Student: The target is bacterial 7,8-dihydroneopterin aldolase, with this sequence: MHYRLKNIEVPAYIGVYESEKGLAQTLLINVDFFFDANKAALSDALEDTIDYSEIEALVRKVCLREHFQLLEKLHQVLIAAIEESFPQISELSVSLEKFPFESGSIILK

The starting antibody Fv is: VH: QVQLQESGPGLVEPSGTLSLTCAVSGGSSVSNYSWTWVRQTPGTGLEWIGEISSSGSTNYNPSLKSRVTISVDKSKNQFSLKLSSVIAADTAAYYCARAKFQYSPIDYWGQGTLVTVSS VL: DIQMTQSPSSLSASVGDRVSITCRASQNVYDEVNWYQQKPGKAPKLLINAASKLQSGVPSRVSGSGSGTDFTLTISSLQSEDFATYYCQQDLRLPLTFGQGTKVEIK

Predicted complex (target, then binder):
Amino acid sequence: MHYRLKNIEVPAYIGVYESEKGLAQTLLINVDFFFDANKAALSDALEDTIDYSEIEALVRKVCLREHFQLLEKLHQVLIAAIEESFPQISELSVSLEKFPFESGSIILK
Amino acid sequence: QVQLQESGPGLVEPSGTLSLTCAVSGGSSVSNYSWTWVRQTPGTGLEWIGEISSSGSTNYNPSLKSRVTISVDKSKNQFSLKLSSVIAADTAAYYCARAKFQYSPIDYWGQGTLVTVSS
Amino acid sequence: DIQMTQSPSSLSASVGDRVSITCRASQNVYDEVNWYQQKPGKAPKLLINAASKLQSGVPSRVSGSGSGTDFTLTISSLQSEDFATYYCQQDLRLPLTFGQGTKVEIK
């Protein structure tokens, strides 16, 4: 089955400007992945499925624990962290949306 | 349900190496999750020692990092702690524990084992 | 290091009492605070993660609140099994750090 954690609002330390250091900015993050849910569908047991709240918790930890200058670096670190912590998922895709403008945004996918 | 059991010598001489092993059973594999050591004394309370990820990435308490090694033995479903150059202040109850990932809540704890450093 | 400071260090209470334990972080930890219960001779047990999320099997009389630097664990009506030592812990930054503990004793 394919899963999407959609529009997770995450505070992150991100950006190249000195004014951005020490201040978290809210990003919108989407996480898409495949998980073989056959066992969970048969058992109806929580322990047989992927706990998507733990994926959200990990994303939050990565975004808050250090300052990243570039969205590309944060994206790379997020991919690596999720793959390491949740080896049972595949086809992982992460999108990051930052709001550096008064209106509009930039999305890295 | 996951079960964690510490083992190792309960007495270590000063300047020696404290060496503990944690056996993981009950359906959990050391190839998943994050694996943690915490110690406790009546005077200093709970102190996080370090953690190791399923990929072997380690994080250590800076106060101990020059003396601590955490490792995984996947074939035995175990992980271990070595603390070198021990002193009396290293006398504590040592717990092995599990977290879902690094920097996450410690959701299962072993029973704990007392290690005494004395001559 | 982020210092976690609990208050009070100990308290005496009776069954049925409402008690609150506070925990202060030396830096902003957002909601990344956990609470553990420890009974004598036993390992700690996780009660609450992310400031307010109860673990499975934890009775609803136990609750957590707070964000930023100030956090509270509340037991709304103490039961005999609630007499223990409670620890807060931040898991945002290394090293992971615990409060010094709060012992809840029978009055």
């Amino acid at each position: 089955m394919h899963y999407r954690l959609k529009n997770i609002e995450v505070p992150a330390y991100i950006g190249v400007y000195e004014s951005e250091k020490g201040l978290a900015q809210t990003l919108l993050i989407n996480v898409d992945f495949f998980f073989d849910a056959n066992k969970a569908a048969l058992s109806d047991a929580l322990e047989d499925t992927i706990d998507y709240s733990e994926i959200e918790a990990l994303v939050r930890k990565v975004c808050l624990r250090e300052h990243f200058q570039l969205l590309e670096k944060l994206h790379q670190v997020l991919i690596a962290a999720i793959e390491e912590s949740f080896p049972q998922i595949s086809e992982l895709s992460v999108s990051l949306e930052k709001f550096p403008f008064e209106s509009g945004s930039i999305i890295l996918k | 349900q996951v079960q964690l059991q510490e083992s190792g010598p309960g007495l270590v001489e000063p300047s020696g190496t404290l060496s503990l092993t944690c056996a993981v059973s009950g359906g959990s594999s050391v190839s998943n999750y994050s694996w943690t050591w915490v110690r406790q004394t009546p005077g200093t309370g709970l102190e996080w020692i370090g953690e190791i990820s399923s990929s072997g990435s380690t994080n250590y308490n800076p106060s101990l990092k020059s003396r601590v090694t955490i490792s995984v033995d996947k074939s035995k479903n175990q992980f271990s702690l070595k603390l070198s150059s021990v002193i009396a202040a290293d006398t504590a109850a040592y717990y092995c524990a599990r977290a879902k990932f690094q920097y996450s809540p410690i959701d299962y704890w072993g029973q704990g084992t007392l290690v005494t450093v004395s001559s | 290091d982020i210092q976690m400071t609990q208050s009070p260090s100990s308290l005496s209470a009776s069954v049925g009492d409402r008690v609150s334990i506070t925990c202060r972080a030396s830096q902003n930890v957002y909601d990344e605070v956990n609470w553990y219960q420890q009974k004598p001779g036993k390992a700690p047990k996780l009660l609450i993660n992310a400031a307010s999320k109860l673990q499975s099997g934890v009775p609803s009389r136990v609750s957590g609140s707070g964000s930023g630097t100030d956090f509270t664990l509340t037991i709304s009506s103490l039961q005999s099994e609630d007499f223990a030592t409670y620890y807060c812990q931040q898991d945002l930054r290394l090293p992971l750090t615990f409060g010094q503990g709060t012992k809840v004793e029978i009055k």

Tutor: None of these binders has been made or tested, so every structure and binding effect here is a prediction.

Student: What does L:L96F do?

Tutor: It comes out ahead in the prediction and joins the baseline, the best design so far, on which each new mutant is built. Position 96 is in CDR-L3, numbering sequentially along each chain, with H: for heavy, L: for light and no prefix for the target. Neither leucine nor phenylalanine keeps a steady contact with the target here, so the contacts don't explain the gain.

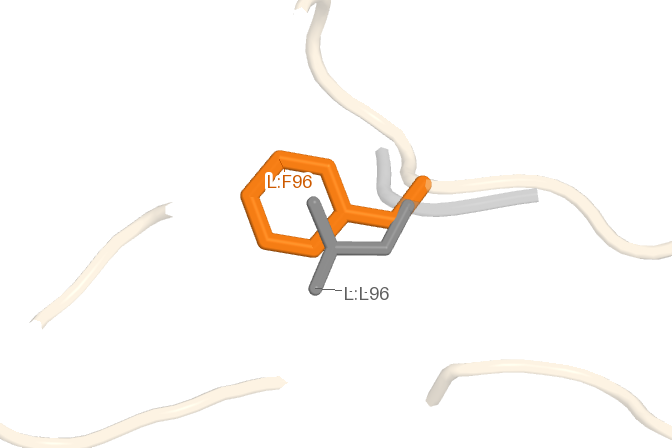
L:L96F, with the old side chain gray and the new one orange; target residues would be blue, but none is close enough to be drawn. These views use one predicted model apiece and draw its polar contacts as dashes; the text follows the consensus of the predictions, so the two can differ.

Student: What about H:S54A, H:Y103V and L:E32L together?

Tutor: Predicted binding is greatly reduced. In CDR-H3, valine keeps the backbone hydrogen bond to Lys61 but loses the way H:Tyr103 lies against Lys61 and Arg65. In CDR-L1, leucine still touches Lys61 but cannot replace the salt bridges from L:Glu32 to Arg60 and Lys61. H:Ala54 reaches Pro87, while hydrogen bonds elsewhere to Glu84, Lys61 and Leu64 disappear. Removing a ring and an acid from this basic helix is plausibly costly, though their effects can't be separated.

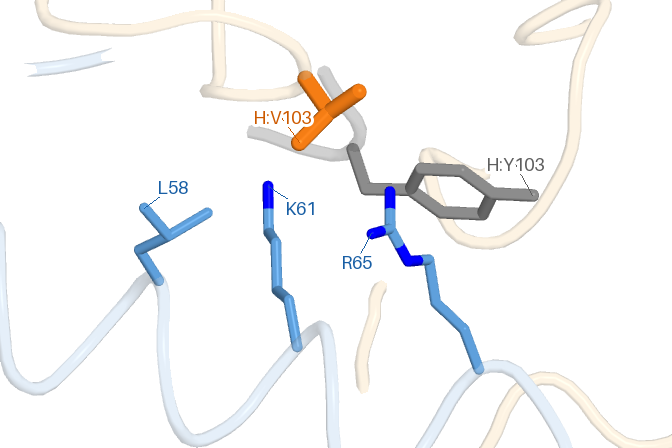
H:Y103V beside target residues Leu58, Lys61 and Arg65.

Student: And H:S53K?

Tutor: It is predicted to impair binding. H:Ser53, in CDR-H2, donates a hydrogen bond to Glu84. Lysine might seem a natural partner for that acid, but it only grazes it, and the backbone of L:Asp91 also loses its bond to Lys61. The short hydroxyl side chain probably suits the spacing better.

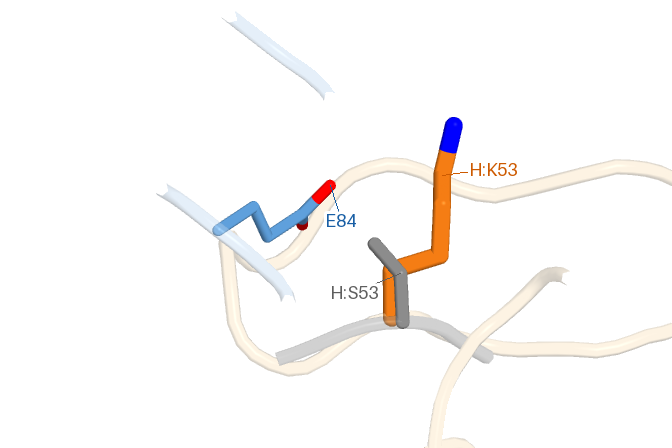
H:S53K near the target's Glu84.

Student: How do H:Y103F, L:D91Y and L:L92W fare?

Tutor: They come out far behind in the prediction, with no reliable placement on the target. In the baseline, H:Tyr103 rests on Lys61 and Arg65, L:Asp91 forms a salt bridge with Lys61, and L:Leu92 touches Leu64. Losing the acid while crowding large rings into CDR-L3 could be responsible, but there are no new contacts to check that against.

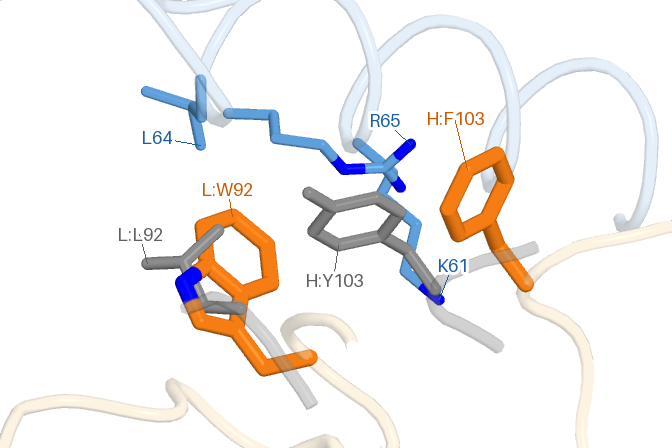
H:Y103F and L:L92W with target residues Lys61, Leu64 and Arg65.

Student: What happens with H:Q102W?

• TASK REQUIREMENTS
From the entries above, pull out each line that includes "loses".

• RESULT FOR THIS EXERCISE
Tutor: Predicted binding is greatly reduced. In CDR-H3, valine keeps the backbone hydrogen bond to Lys61 but loses the way H:Tyr103 lies against Lys61 and Arg65. In CDR-L1, leucine still touches Lys61 but cannot replace the salt bridges from L:Glu32 to Arg60 and Lys61. H:Ala54 reaches Pro87, while hydrogen bonds elsewhere to Glu84, Lys61 and Leu64 disappear. Removing a ring and an acid from this basic helix is plausibly costly, though their effects can't be separated.
Tutor: It is predicted to impair binding. H:Ser53, in CDR-H2, donates a hydrogen bond to Glu84. Lysine might seem a natural partner for that acid, but it only grazes it, and the backbone of L:Asp91 also loses its bond to Lys61. The short hydroxyl side chain probably suits the spacing better.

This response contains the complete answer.